Sa procédure a ses contraintes. Mais ce qu’elle perd par l’abandon
délibéré de l’exercice de la peinture, elle le regagne
par ailleurs grâce à la cire. Elle ne peut plus s’appuyer
sur les subtilités de la touche, les aplats ou les empâtements,
elle peut séduire par la prégnance tactile de ce matériau,
qui insinue une sensualité de la surface et aussi un désir gourmand
pour la pâte lisse, fluide ou figée, qui passe par la relation spéculaire
qu’elle instaure. Et les agencements emprisonnés dans l’épaisseur
de la matière prennent une tournure mystérieuse et presque religieuse
(de façon analogique, cela va sans dire). Sans compter que la cire, dans
la sphère « picturale », possède une sensualité,
dont la peinture n’est pas exclue en principe, mais qui est plus directe
et plus envahissante.
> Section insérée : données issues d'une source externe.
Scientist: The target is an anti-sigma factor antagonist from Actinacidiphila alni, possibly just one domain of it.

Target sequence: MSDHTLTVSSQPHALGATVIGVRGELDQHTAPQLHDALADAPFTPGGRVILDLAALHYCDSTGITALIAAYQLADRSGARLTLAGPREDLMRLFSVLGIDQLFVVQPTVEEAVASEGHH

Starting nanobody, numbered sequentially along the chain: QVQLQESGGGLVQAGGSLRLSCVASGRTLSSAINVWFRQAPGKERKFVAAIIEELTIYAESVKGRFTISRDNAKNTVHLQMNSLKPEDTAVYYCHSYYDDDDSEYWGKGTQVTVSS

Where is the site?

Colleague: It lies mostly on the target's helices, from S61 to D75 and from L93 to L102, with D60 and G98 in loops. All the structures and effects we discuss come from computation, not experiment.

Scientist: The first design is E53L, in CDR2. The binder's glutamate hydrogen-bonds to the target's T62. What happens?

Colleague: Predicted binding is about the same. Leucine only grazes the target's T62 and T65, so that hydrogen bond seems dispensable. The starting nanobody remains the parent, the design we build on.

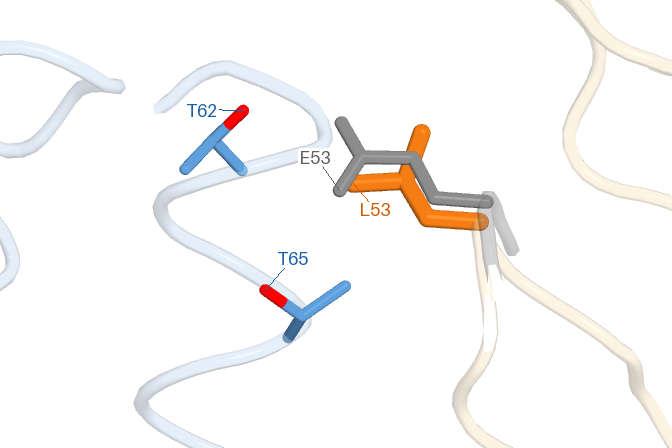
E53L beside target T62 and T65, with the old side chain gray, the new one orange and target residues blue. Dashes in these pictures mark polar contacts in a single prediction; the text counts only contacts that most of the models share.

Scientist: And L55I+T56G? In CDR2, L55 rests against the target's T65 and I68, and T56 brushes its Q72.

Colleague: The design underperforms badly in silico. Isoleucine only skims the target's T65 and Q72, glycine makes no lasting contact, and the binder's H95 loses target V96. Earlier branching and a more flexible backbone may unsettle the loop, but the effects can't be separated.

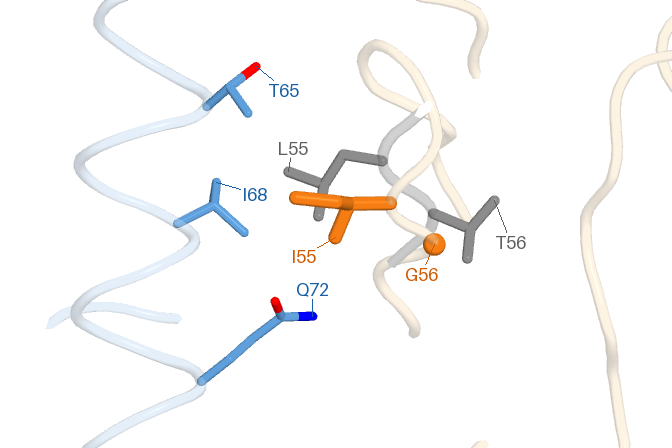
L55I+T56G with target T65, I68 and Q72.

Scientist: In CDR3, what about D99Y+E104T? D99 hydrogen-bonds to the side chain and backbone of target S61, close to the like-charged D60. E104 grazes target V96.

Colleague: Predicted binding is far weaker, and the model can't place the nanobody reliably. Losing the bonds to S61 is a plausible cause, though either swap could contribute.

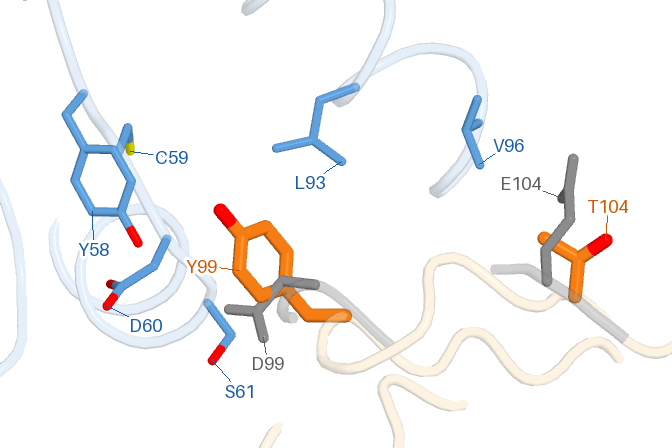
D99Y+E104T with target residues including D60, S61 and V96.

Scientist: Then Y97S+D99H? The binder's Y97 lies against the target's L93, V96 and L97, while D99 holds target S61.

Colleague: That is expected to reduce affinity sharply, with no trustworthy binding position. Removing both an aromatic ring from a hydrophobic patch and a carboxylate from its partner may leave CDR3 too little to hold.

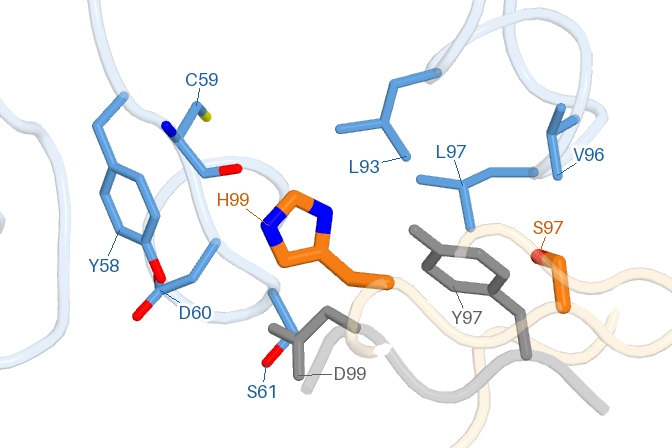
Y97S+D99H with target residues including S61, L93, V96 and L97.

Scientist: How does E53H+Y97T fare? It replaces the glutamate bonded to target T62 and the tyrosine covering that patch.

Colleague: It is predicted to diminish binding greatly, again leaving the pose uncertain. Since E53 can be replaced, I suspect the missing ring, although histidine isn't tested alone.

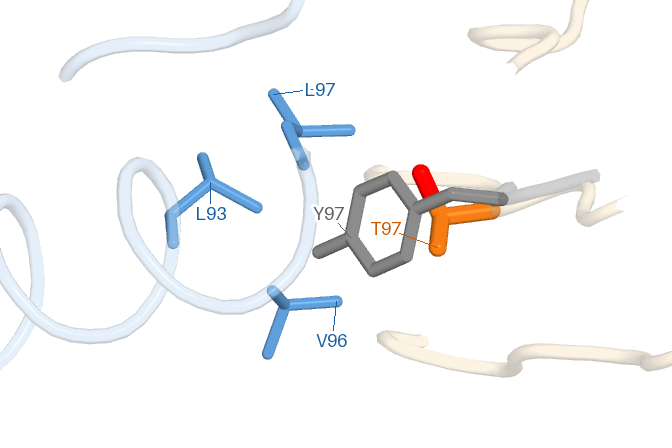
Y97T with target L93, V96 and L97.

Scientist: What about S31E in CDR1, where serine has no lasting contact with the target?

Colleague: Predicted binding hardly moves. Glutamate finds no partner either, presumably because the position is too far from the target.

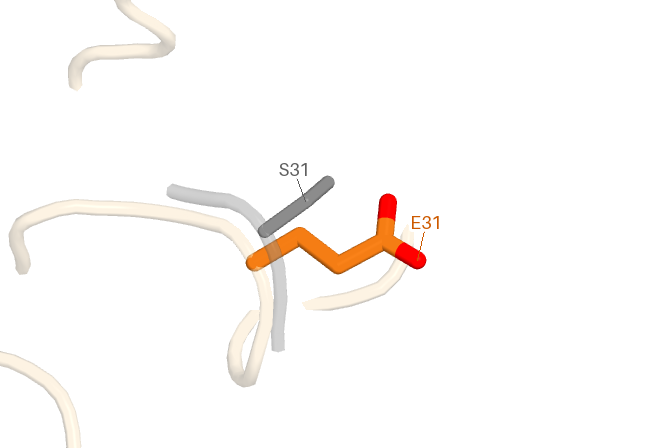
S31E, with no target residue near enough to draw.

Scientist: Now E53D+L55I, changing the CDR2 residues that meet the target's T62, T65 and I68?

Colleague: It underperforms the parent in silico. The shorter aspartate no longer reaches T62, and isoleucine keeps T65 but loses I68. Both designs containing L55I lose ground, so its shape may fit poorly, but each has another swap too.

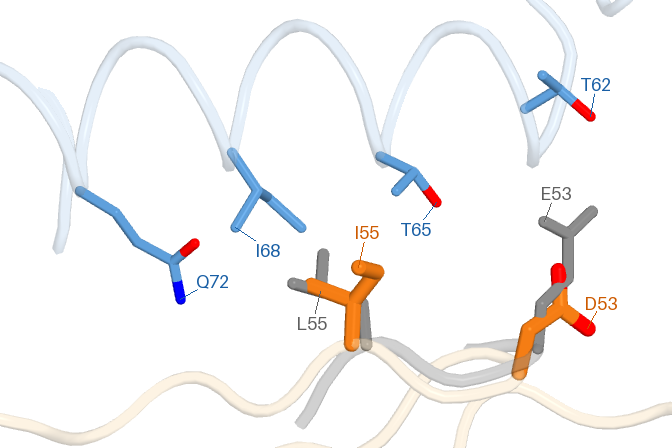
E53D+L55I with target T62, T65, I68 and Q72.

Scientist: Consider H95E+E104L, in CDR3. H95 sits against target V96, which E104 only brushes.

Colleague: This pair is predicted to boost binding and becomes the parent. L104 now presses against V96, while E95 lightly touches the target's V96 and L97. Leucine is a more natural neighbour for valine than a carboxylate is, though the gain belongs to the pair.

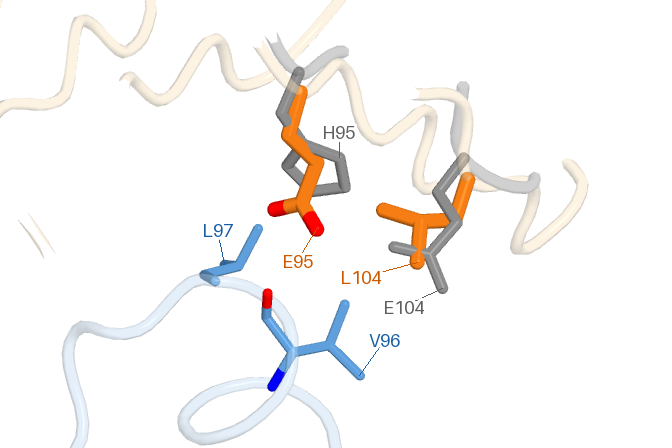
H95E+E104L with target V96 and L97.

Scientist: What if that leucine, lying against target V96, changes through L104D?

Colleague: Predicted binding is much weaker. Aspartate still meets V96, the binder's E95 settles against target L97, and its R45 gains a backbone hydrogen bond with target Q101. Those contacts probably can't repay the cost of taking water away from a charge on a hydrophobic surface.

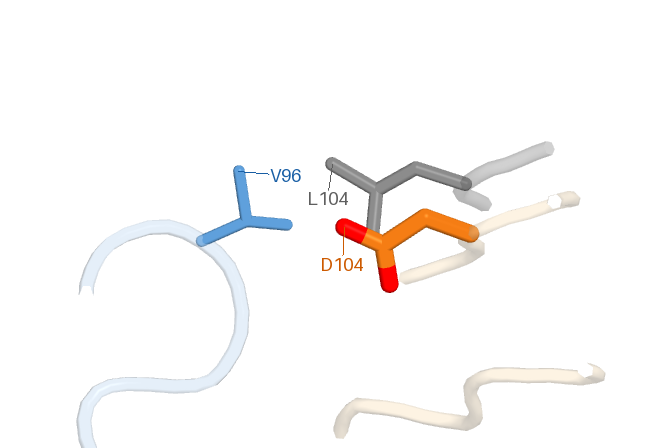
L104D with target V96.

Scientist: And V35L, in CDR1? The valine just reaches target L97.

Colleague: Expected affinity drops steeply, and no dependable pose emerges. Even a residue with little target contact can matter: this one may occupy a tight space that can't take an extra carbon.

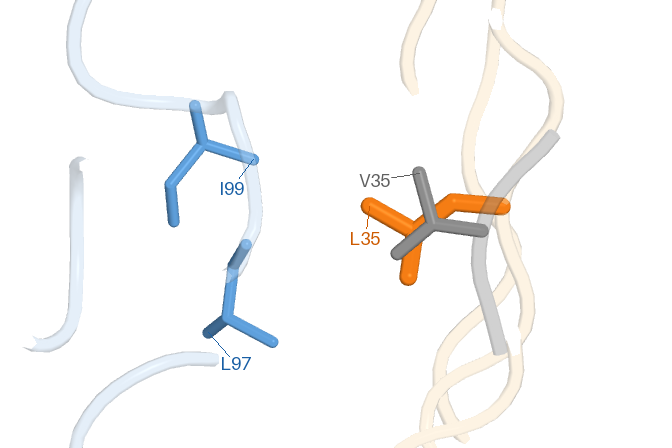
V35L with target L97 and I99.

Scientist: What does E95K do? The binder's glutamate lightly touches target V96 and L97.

Elle est une sorte de peau d’une texture qui évoque
le parchemin. Anna Di Febo a d’ailleurs exploité cette veine puisqu’elle
a exécuté une série de volumes d’une grande dimension
qui donne l’impression d’être des pages d’un incunable
s’enroulant sur elles-mêmes. Cette référence sans détours
au livre, ou plus précisément dans ce cas au volumen antique (comme
d’autres ensembles ressemblent à des draps ou des tissus suspendus,
toujours d’un blanc imperceptiblement jaune) montre bien qu’elle
ne veut pas être cantonnée à une seule et unique manière
de faire une œuvre.
Ce qui m’intrigue le plus dans sa démarche, c’est en fin de
compte de jouer simultanément sur plusieurs registres : la peinture,
le dessin, la sculpture se confondent souvent dans ses tableaux qui ont en commun
cette duplicité sophistiquée. Les couleurs qu’elle utilise
ne font que renforcer ce sentiment trouble puisqu’il nous oblige à nous
interroger sur la réalité physique de l’œuvre en même
temps qu’elle nous impose de méditer sur son essence, qui se situe
entre deux mondes. En effet, ce que la cire contient est un piège pour
l’œil et un piège qui nous entraîne dans une longue
suite de conjectures. C’est ce qui fait tout l’intérêt
de sa quête esthétique : en déplaçant aussi singulièrement
les paramètres de l’art graphique, pictural et sculptural, en général
dans une unique typologie d’ouvrages, elle incite à repenser avec
précaution ce qui donne au tableau sa force, son attrait irrésistible
et, bien entendu, son sens. En partant d’un double ou triple sens physionomique,
elle insinue des doubles ou triples sens dans notre réception de l’ « image » qui
ne peut exister sans être oblitéré par sa matière
et son mode d’usage si particulier.
Son univers est à la fois d’une évidence absolue si on l’envisage
dans une optique formaliste, et chargée de significations qui se chevauchent
et s’enchevêtrent sitôt qu’on le place dans une perspective
esthétique. Voilà ce qui me fait dire qu’Anna Di Febo est
une créatrice courageuse et d’une grande finesse d’esprit
qui a voulu et su dépasser les grands axes théoriques de la modernité sans
avoir jamais renoncé à l’imaginaire, à ses fastes, à ses
chausse-trappes et à ses faux-semblants qui sont souvent les paradigmes
d’une vérité intérieure qui ne peut pas venir autrement à la
surface. Et cela, toujours en employant la litote, c’est-à-dire
l’expression la plus pudique et la plus contenue.